En el otro extremo se encuentran aquellas posiciones que critican la baja participación y representación de estudiantes y profesores en los órganos colegiados de gobierno. Una variante importante de esta posición es la crítica a las Juntas de Gobierno como órganos cerrados, oligárquicos y opacos, que toman decisiones con poca o nula participación de la enorme mayoría de los universitarios. Para estas posiciones, la reducción de las atribuciones y facultades de los órganos unipersonales o semi-colegiados (como las Juntas de Gobierno), significa el incremento de las facultades y atribuciones de los órganos colegiados amplios (Consejos Universitarios). Aquí, la lógica del bien público está en el centro de los reclamos participativos.

Para unos, el criterio maestro de un buen gobierno universitario es la economía de recursos, la eficiencia y los resultados institucionales. Para otros, son los criterios de representatividad y participación de estudiantes y profesores los que determinan el perfil de un buen gobierno de la universidad. Para unos, lo primero que debe asegurarse es la calidad de la gestión de la universidad a través de la mejora en los esquemas de gobernanza universitaria; para otros, asegurar la gobernabilidad universitaria, con reformas al “régimen político” universitario. Entre estas posiciones existen por supuesto matices, diferencias, énfasis distintos sobre aspectos específicos.

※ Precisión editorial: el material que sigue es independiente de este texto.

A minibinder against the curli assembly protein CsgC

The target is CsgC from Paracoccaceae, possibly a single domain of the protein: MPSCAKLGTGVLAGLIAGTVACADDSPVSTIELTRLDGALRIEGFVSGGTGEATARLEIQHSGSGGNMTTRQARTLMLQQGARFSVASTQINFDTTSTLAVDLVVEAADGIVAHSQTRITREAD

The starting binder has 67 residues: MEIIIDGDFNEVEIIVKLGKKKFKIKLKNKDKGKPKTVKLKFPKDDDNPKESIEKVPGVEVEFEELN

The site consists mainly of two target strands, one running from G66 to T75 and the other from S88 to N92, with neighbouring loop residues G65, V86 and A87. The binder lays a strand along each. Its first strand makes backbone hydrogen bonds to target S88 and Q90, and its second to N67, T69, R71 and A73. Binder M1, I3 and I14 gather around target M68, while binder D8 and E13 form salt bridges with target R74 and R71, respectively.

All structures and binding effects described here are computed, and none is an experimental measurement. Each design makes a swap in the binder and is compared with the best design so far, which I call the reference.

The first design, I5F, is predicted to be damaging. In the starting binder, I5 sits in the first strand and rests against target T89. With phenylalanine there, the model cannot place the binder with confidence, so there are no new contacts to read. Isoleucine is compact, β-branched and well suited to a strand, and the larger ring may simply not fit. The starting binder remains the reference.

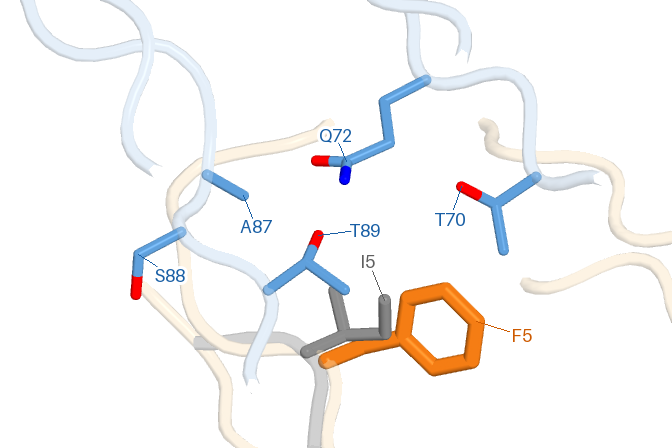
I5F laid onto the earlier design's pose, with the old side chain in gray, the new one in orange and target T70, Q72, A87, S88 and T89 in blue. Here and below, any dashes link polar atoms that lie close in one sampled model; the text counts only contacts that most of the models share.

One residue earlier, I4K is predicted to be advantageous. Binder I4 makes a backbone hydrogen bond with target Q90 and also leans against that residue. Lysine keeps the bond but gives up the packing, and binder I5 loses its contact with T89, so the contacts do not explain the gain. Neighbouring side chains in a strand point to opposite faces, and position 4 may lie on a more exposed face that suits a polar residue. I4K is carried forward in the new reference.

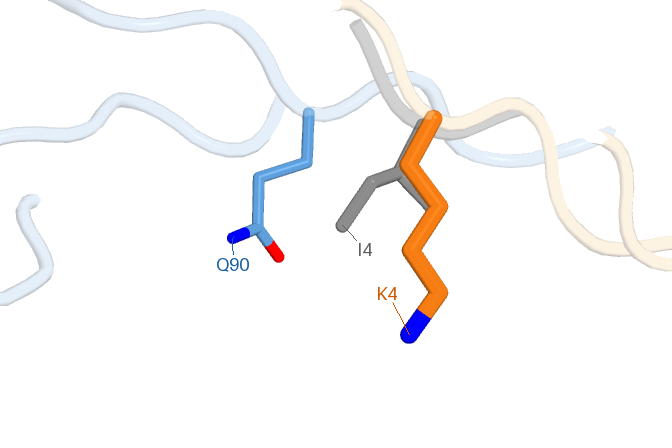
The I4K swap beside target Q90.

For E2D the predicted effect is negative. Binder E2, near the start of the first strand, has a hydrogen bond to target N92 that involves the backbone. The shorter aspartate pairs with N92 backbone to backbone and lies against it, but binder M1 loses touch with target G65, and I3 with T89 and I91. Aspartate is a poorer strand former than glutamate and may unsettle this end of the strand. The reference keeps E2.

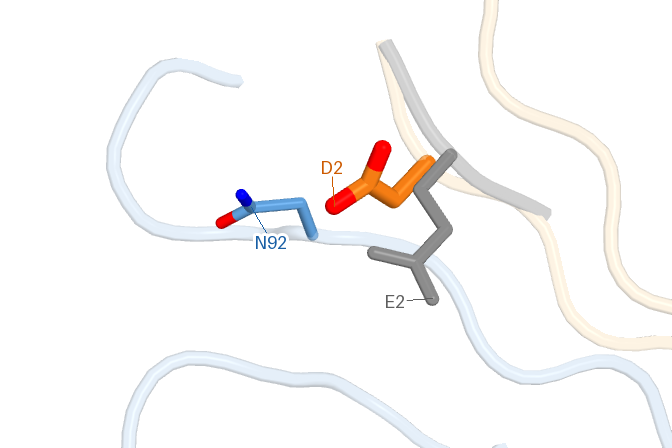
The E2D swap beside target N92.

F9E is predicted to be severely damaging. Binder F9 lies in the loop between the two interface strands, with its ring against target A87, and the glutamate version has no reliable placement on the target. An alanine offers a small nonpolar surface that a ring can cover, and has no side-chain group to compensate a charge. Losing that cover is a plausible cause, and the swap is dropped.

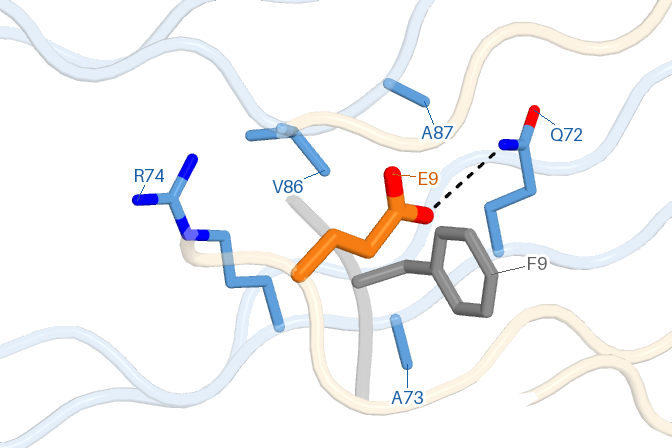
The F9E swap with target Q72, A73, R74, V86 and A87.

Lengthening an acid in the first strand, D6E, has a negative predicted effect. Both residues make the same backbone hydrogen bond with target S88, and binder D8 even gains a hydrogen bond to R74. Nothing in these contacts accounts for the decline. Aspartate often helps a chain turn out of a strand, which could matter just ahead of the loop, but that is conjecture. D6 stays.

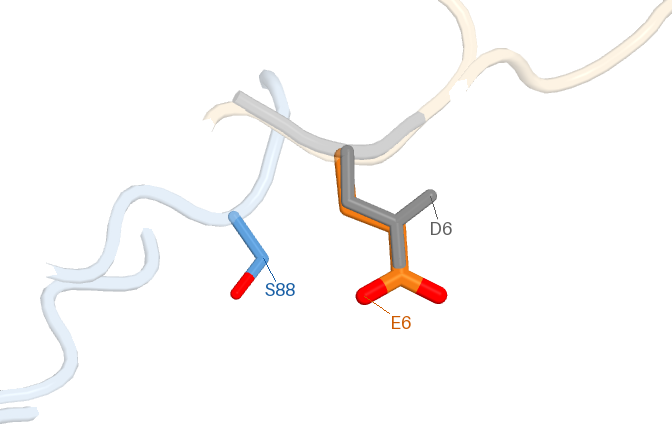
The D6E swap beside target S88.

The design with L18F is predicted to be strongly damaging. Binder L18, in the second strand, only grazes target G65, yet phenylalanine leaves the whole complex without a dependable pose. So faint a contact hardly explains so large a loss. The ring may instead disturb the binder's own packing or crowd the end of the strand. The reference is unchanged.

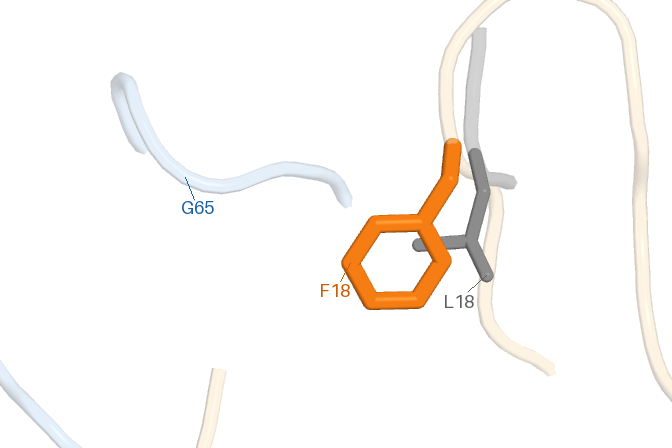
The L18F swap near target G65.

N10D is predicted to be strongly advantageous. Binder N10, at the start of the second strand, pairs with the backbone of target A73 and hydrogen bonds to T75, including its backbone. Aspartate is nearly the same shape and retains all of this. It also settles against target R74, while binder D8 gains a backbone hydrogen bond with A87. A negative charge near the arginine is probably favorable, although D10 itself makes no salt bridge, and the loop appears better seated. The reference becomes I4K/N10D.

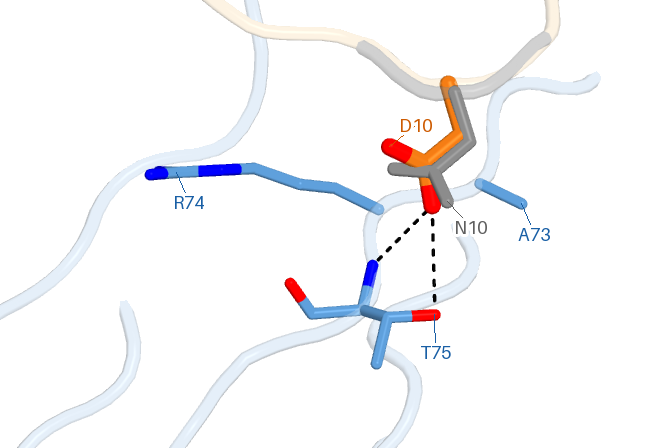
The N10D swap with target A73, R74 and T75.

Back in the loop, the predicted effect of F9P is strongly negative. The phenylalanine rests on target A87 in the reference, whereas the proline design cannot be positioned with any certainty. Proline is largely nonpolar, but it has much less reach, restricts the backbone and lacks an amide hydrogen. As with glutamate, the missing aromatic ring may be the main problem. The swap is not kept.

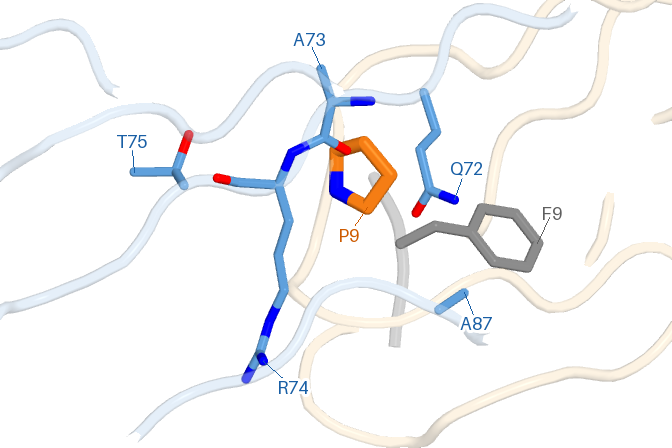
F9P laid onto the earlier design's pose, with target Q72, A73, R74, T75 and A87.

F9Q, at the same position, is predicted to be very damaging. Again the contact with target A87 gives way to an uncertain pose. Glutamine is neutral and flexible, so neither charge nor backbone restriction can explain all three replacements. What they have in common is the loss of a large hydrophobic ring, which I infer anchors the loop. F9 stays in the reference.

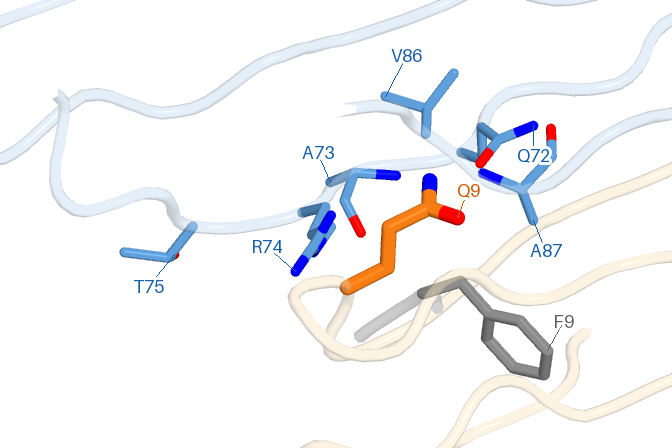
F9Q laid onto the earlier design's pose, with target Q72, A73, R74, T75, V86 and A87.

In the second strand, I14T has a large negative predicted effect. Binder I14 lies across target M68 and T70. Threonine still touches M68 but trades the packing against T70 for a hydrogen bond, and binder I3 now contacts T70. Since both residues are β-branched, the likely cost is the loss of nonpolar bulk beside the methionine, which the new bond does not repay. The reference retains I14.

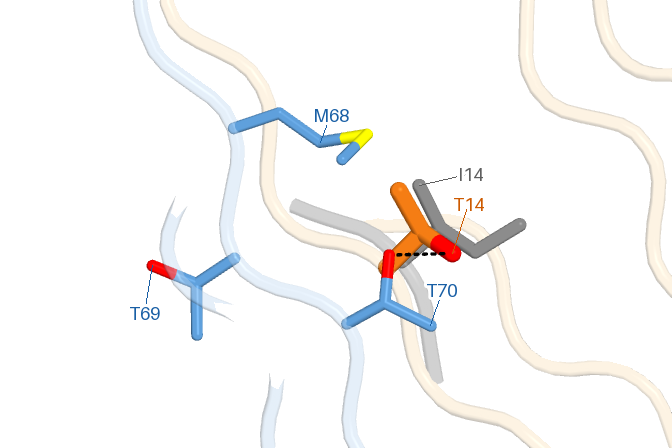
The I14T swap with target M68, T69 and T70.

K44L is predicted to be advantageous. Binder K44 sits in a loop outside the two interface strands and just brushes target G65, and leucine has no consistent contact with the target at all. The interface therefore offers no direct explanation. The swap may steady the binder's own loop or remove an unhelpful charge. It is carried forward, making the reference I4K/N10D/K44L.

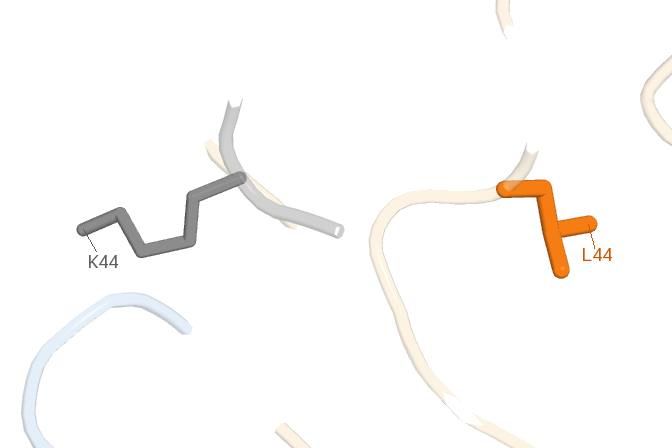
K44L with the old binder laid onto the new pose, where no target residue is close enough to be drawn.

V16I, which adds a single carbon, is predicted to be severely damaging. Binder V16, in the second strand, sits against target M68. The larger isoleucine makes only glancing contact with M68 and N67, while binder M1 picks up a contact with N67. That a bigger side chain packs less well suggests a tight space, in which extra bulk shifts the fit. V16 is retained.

Numerosos dilemas y tensiones están presentes en la discusión sobre el mejor gobierno de la universidad. Están también los fantasmas de la ingobernabilidad y de la ineficacia burocrática, los relatos de los intereses externos, las amenazas de las ambiciones políticas de unos u otros. Pero (casi) nadie parece poner en duda, hasta ahora, el principio de colegialidad. Lo que se discute son los límites, alcances y atribuciones del gobierno colegiado. Tampoco existe nada parecido a un gobierno ideal universitario, una suerte de “poliarquía” universitaria, con máximos de participación y representación combinada con máximos de efectividad institucional. Lo que tenemos son experiencias más o menos exitosas o más o menos fallidas de gobierno universitario.

Quizá la mejor manera de organizar una discusión al respecto sea la de fortalecer un gobierno colegiado que garantice umbrales razonables de gobernabilidad (gestión del conflicto) y grados aceptables de gobernanza (gestión e implementación de los cambios). Pero la otra operación intelectual, analítica y política es diferenciar con claridad los ámbitos de la vida académica y la vida administrativa de la universidad, reconociendo la autonomía relativa de ambos espacios decisionales y de sus peculiares complejidades. Quizá ahí se encuentre la fórmula adecuada para sostener la máxima colegialidad académica con la máxima efectividad de la vida administrativa. Por la vía de los hechos, durante los últimos años ha ocurrido que bajo la idea de los “regímenes de calidad” se han erosionado las bases de la colegialidad académica universitaria. Es momento de revisar esa experiencia para pensar de otra manera el gobierno de la universidad, identificando las pinzas, tuercas y tornillos indispensables para que funcione mejor la maquinaria gubernativa universitaria.